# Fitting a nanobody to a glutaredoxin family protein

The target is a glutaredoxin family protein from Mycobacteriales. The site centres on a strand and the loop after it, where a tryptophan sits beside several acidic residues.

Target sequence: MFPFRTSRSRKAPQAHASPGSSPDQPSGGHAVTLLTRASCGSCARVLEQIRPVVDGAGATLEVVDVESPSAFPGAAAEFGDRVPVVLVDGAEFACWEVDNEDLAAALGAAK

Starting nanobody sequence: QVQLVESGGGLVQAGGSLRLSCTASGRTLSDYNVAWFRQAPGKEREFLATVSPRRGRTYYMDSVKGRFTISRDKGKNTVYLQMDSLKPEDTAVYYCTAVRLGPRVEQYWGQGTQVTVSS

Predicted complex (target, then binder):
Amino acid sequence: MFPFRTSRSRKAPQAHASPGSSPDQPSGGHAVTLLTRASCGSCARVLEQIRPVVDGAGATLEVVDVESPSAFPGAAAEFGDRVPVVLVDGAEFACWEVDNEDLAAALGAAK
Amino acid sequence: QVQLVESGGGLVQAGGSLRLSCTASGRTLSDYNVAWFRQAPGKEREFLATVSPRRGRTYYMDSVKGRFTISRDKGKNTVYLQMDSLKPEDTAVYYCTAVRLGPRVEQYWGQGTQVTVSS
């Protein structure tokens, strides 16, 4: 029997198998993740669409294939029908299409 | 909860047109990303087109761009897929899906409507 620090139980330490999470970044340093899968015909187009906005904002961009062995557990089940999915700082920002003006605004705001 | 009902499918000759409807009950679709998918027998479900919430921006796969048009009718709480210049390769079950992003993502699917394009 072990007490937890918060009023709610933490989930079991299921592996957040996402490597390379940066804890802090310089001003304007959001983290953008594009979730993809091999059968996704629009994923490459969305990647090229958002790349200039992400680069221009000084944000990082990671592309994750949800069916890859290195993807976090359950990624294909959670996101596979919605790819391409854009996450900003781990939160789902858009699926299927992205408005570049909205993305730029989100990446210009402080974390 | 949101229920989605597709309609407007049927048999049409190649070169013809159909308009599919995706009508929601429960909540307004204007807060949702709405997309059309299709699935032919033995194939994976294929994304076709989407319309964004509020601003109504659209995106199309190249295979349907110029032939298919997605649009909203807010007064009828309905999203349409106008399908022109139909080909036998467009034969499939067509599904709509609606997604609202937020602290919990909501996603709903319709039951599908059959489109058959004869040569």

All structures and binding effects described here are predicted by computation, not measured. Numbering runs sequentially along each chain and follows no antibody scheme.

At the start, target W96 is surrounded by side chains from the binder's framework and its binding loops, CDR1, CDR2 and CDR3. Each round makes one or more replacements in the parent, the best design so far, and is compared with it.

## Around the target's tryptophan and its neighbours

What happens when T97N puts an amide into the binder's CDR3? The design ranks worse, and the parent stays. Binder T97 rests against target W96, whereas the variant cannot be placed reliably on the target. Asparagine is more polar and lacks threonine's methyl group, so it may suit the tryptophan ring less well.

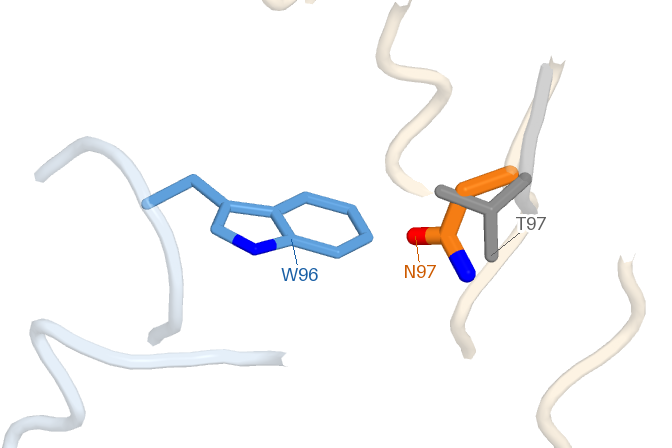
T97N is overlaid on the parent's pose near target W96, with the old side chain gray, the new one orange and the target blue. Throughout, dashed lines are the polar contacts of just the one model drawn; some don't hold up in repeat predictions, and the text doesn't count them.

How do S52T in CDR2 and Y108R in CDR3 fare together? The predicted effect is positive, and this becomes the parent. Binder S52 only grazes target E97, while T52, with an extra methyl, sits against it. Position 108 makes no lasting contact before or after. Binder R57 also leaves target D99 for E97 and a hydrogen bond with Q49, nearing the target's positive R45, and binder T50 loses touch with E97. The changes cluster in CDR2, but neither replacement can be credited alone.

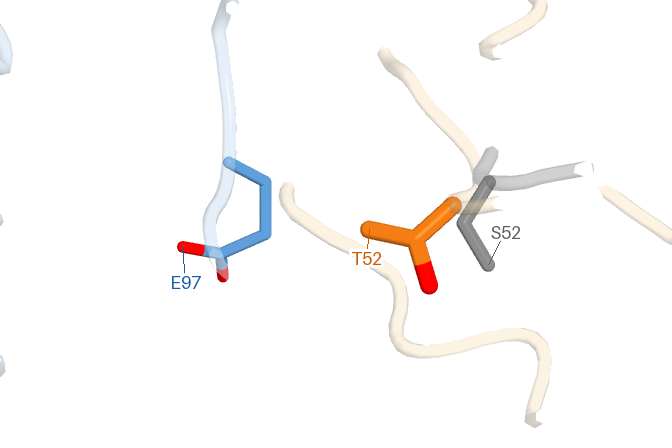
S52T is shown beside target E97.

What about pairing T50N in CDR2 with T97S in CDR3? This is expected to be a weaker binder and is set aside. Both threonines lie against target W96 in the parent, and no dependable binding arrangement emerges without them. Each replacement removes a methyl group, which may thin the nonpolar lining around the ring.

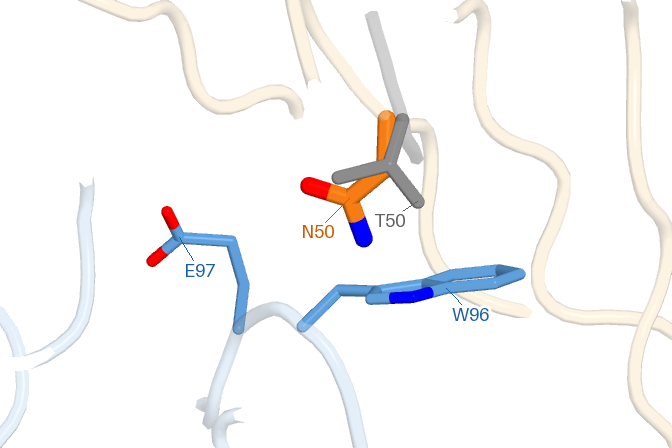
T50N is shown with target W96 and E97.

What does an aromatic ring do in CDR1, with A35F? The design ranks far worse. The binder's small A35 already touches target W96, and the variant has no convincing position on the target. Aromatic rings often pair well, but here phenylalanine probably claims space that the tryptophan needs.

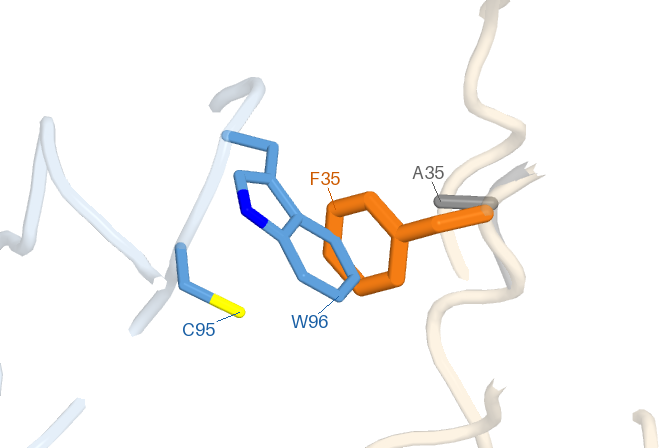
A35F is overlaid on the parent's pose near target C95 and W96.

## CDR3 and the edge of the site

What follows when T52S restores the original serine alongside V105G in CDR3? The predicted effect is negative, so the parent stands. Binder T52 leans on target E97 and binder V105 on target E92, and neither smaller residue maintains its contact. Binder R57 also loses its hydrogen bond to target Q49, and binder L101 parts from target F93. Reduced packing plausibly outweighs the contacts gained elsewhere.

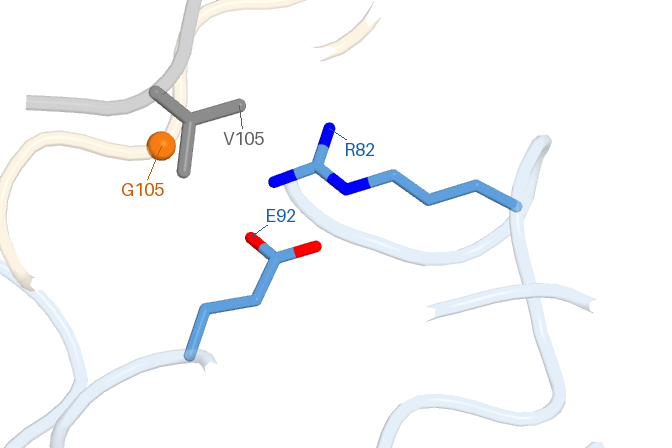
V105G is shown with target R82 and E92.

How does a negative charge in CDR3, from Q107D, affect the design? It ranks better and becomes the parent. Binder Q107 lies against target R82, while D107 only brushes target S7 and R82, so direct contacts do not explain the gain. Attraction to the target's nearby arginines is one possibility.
· · · · ·
What you should do
Copy out each line of the material in which the word "beside" turns up.

The completed task
The target is a glutaredoxin family protein from Mycobacteriales. The site centres on a strand and the loop after it, where a tryptophan sits beside several acidic residues.
S52T is shown beside target E97.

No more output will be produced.